(Data records)
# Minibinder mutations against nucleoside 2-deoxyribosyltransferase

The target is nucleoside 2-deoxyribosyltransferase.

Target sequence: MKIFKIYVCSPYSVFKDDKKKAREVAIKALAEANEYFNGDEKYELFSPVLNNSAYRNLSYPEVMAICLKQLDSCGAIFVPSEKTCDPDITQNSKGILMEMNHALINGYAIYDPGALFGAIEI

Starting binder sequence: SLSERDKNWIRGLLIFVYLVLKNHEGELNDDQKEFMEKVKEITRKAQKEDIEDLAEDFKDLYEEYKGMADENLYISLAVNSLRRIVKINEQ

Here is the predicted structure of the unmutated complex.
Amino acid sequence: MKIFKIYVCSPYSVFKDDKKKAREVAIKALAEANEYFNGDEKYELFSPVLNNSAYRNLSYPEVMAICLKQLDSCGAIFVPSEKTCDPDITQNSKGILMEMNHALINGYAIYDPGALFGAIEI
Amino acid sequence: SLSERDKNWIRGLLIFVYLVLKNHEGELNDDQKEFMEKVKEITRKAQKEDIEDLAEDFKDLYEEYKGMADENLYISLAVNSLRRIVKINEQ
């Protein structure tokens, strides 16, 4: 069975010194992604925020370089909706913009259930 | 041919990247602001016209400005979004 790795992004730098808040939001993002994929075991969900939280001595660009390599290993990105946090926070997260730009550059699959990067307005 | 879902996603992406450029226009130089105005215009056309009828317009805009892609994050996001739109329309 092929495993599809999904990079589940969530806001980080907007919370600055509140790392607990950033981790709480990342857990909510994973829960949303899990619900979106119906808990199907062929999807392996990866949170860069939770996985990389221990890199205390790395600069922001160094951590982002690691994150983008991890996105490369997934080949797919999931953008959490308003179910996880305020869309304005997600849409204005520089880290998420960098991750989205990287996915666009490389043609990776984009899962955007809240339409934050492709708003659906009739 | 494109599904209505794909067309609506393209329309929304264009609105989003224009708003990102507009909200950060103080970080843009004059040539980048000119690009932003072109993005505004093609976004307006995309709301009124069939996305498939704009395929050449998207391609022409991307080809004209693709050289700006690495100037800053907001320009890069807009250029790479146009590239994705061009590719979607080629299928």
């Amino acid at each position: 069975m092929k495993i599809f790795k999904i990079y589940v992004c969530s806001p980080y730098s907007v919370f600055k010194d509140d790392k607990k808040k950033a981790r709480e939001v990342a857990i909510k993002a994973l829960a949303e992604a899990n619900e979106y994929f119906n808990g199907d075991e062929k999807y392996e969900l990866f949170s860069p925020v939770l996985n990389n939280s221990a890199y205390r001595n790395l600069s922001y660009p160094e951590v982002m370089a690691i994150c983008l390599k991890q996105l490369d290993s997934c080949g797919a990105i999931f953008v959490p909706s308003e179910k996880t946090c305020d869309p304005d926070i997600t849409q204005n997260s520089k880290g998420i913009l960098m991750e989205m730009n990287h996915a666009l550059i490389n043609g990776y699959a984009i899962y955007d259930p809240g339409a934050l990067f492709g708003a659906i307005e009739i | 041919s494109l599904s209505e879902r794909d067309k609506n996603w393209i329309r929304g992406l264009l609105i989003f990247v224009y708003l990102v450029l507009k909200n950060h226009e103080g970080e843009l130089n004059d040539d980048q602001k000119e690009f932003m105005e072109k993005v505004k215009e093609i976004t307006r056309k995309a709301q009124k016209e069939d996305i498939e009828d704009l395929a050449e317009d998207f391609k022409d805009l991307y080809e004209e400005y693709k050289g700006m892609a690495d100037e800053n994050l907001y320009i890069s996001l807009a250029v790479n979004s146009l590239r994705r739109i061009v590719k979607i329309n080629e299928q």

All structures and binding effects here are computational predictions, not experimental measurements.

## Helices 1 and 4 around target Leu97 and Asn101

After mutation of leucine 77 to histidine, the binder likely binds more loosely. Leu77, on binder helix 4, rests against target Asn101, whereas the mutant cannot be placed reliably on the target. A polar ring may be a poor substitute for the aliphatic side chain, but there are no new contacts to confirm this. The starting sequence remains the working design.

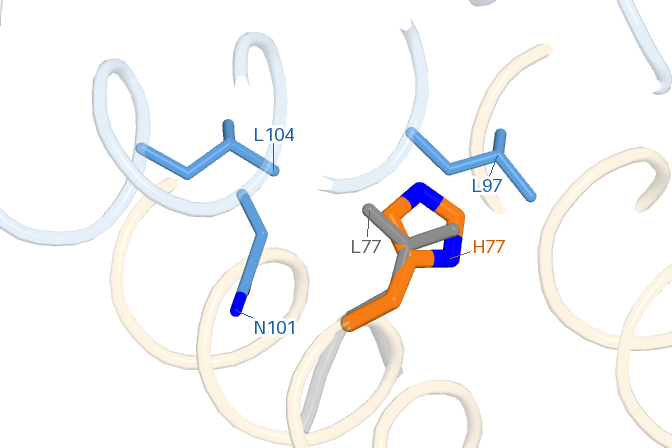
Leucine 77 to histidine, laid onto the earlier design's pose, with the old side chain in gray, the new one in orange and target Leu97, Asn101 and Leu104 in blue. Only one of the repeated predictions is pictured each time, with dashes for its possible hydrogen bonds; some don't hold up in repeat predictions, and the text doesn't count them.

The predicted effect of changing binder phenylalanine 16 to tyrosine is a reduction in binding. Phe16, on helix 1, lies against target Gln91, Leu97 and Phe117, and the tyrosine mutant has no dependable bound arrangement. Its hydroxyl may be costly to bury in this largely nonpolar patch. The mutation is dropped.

» Aim of the task
Please copy the lines exactly, beginning at the one containing "After mutation of" and ending at the last line of the records above, both included, with the pictures left out.

» Result of the task
After mutation of leucine 77 to histidine, the binder likely binds more loosely. Leu77, on binder helix 4, rests against target Asn101, whereas the mutant cannot be placed reliably on the target. A polar ring may be a poor substitute for the aliphatic side chain, but there are no new contacts to confirm this. The starting sequence remains the working design.

Leucine 77 to histidine, laid onto the earlier design's pose, with the old side chain in gray, the new one in orange and target Leu97, Asn101 and Leu104 in blue. Only one of the repeated predictions is pictured each time, with dashes for its possible hydrogen bonds; some don't hold up in repeat predictions, and the text doesn't count them.

The predicted effect of changing binder phenylalanine 16 to tyrosine is a reduction in binding. Phe16, on helix 1, lies against target Gln91, Leu97 and Phe117, and the tyrosine mutant has no dependable bound arrangement. Its hydroxyl may be costly to bury in this largely nonpolar patch. The mutation is dropped.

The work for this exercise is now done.